The question can be shortened into this form: given $C$ and a random diophantine equation of two variables, which, on the right hand side has $C$ as a constant and on the left hand side the general form of $a^n+b^m$. Assume we know there exists integer solutions $a$, $b$ to the diophantine equation, can we conclude that an integer solution also exists for the same diophantine equation with $C$ replaced as $C^C$?

• This is equal to asking whether if $(a^m+b^n)^{(a^m+b^n)}$ can be written in terms of $(p^j+q^k)$, where $p,q,j,k$ are integers. – BearAqua Mar 28 '17 at 14:52
• $a^4+b^4=2$ holds for $a=b=1$, but there are no integers $a,b$ such that $a^4+b^4=2^2$. And note that $13^{13}\not=169$. – mathlove Mar 28 '17 at 15:10
• No, there is no immediate reason for this to hold and I guess that it only holds exceptionally. (Equations with $n=1$ or $m=1$ are ruled out as they always have integer solutions.) – Yves Daoust Mar 28 '17 at 15:26
• @mathlove Thanks for pointing out.
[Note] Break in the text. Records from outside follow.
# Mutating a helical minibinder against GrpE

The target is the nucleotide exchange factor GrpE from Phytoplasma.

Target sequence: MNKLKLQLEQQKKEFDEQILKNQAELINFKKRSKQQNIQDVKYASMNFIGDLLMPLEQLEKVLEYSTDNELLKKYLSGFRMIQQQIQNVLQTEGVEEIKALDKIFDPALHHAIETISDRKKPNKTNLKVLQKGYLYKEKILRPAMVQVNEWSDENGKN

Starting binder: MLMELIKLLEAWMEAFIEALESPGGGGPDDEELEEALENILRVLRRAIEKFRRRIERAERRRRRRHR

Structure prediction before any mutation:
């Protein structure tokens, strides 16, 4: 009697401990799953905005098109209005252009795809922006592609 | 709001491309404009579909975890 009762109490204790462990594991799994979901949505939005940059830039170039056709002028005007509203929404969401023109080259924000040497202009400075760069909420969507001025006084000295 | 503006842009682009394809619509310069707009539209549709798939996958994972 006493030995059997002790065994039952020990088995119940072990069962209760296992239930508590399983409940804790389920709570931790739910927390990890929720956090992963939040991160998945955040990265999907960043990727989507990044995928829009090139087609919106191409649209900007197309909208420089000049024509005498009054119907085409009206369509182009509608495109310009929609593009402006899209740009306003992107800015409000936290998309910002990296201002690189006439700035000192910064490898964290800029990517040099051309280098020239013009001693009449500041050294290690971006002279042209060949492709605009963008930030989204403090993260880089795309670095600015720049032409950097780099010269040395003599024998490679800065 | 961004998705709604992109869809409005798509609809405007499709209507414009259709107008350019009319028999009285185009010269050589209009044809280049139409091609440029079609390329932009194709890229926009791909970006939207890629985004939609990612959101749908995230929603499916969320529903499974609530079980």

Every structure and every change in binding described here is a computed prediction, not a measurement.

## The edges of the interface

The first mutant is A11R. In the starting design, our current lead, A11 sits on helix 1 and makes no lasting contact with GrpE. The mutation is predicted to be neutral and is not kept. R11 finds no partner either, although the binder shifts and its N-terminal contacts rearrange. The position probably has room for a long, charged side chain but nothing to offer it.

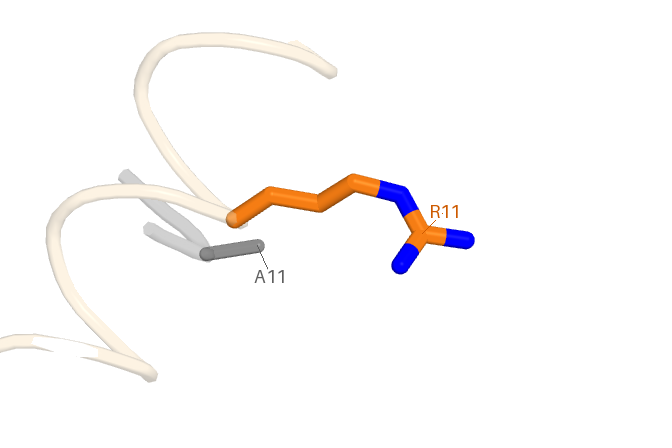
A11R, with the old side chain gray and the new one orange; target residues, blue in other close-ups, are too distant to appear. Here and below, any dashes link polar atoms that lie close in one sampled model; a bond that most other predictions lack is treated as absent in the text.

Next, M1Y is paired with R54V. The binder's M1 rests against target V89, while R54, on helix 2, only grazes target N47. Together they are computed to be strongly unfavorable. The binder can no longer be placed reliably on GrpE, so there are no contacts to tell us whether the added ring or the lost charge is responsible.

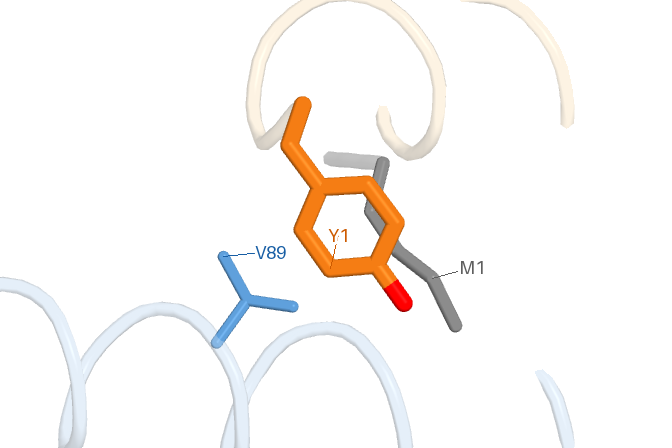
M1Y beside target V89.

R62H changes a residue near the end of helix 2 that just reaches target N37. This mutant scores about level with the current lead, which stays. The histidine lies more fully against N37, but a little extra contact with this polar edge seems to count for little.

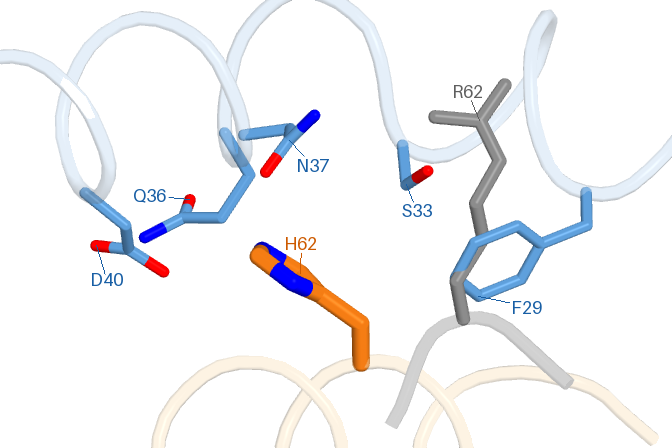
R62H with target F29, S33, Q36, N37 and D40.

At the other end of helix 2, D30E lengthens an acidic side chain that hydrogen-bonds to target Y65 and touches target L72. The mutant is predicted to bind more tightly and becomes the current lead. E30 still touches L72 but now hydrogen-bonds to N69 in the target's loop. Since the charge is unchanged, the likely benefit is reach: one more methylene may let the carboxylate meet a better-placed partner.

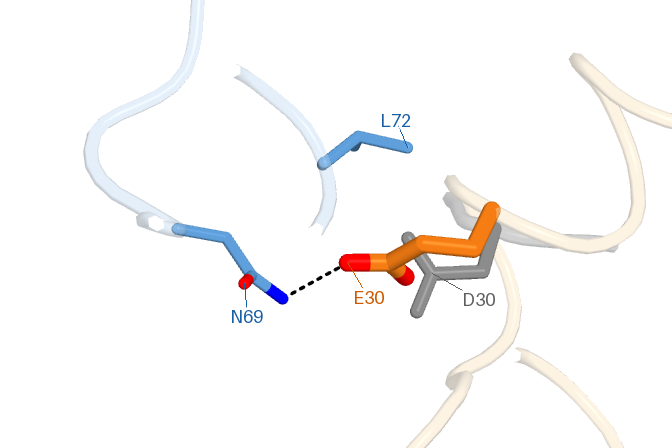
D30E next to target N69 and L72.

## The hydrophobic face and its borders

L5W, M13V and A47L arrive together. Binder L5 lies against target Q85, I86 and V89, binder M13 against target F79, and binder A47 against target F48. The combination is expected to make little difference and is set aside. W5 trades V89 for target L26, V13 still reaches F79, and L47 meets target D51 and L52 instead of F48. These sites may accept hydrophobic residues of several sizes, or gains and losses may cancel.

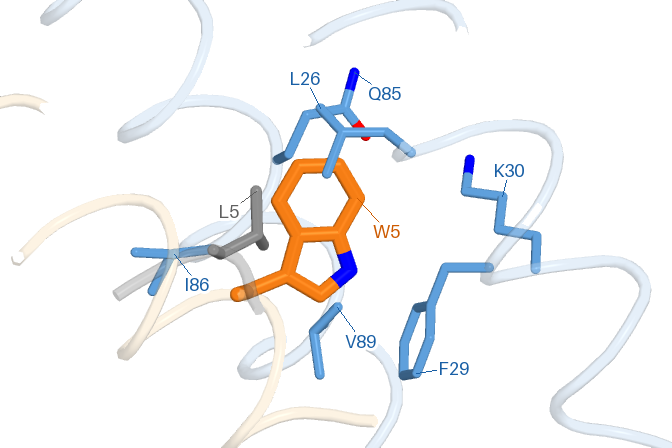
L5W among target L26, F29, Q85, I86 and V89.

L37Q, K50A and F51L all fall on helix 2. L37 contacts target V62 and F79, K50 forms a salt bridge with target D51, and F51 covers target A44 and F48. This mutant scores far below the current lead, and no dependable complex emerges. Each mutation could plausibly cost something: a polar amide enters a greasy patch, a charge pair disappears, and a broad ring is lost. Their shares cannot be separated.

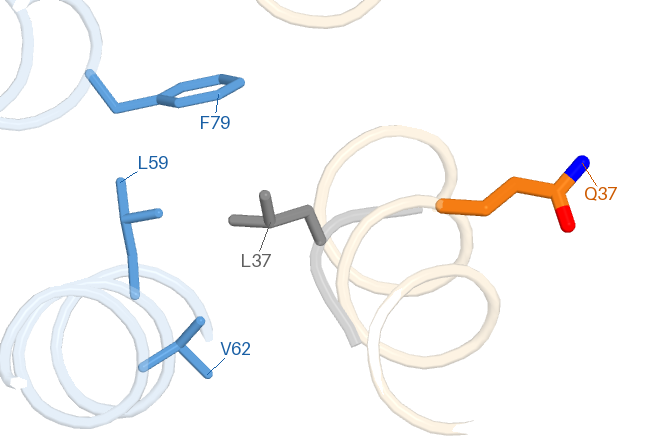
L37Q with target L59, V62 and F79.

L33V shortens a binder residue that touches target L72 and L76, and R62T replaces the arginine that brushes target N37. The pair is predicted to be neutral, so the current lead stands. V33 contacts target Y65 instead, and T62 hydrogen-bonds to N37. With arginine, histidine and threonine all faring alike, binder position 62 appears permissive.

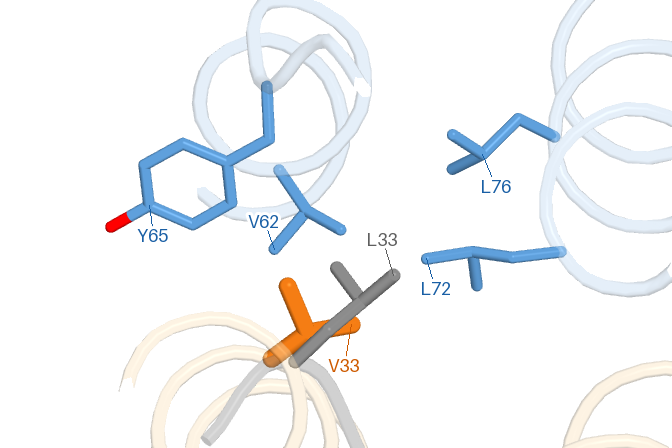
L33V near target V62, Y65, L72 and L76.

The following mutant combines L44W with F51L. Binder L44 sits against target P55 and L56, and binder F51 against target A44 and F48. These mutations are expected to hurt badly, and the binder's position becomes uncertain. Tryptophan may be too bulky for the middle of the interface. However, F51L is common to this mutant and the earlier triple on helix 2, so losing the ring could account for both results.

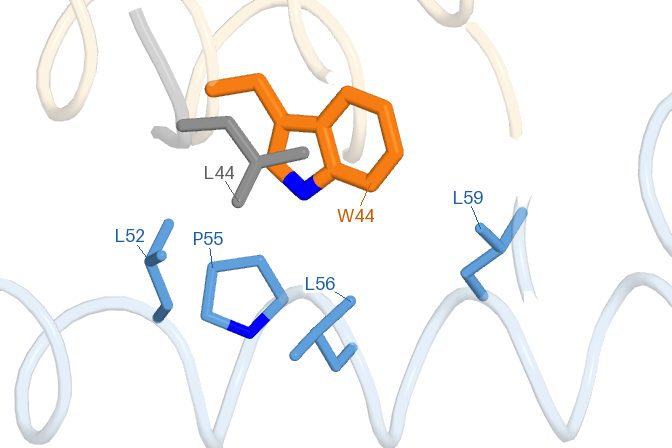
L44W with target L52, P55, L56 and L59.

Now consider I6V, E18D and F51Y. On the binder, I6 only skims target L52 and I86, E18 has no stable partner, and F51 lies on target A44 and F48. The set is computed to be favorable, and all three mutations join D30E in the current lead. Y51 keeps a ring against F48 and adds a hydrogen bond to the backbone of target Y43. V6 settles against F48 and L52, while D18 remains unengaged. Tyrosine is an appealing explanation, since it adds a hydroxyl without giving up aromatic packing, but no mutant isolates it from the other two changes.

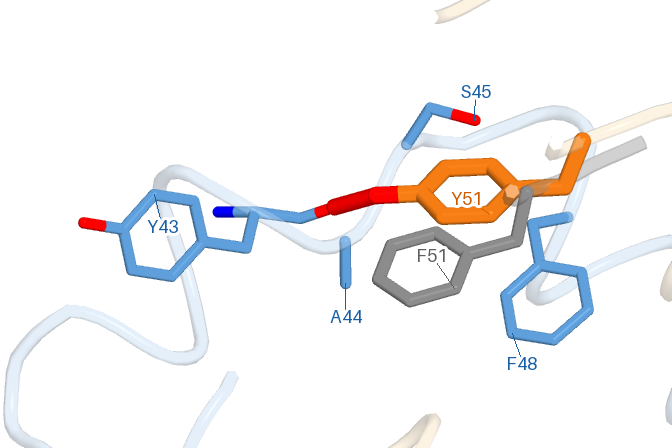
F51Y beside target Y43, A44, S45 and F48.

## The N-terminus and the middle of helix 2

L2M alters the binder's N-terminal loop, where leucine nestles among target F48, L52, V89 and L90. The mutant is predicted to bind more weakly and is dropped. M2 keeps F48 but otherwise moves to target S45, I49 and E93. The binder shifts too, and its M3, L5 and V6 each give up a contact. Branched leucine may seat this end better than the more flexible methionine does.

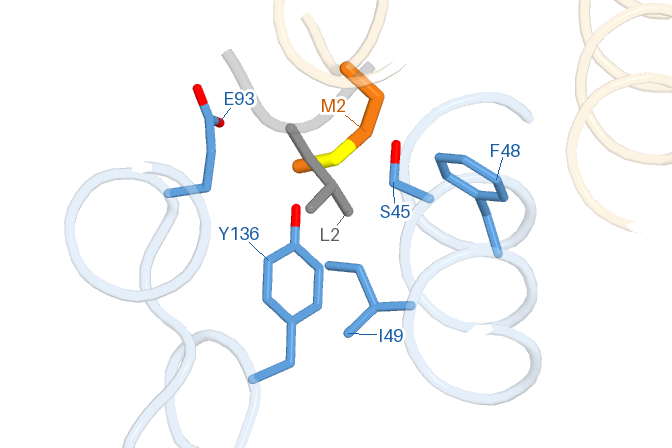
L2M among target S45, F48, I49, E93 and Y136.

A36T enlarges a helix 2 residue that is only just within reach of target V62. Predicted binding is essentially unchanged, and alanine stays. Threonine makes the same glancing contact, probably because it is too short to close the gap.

I 've revised it a bit. I guess I'm really concerned with cases that do not satisfy $m=n\geq3$. – BearAqua Mar 28 '17 at 15:31
• And, additionally, for my comment on top, it should satisfy $j=m$ and $k=n$ – BearAqua Mar 28 '17 at 15:37

## 1 Answer

The short answer is no (see the comments above). Here are some counterexamples collected from the comments thread (with thanks to @mathlove for pointing them out):

1. $$𝑎^4+𝑏^4=2$$ holds for $$𝑎=𝑏=1$$, but there are no integers $$𝑎,𝑏$$ such that $$𝑎^4+𝑏^4=22$$.

2. $$𝑎^{128}+𝑏^2=5$$ holds for $$𝑎=1,𝑏=2$$, but there are no integers $$𝑎,𝑏$$ such that $$𝑎^{128}+𝑏^2=55$$.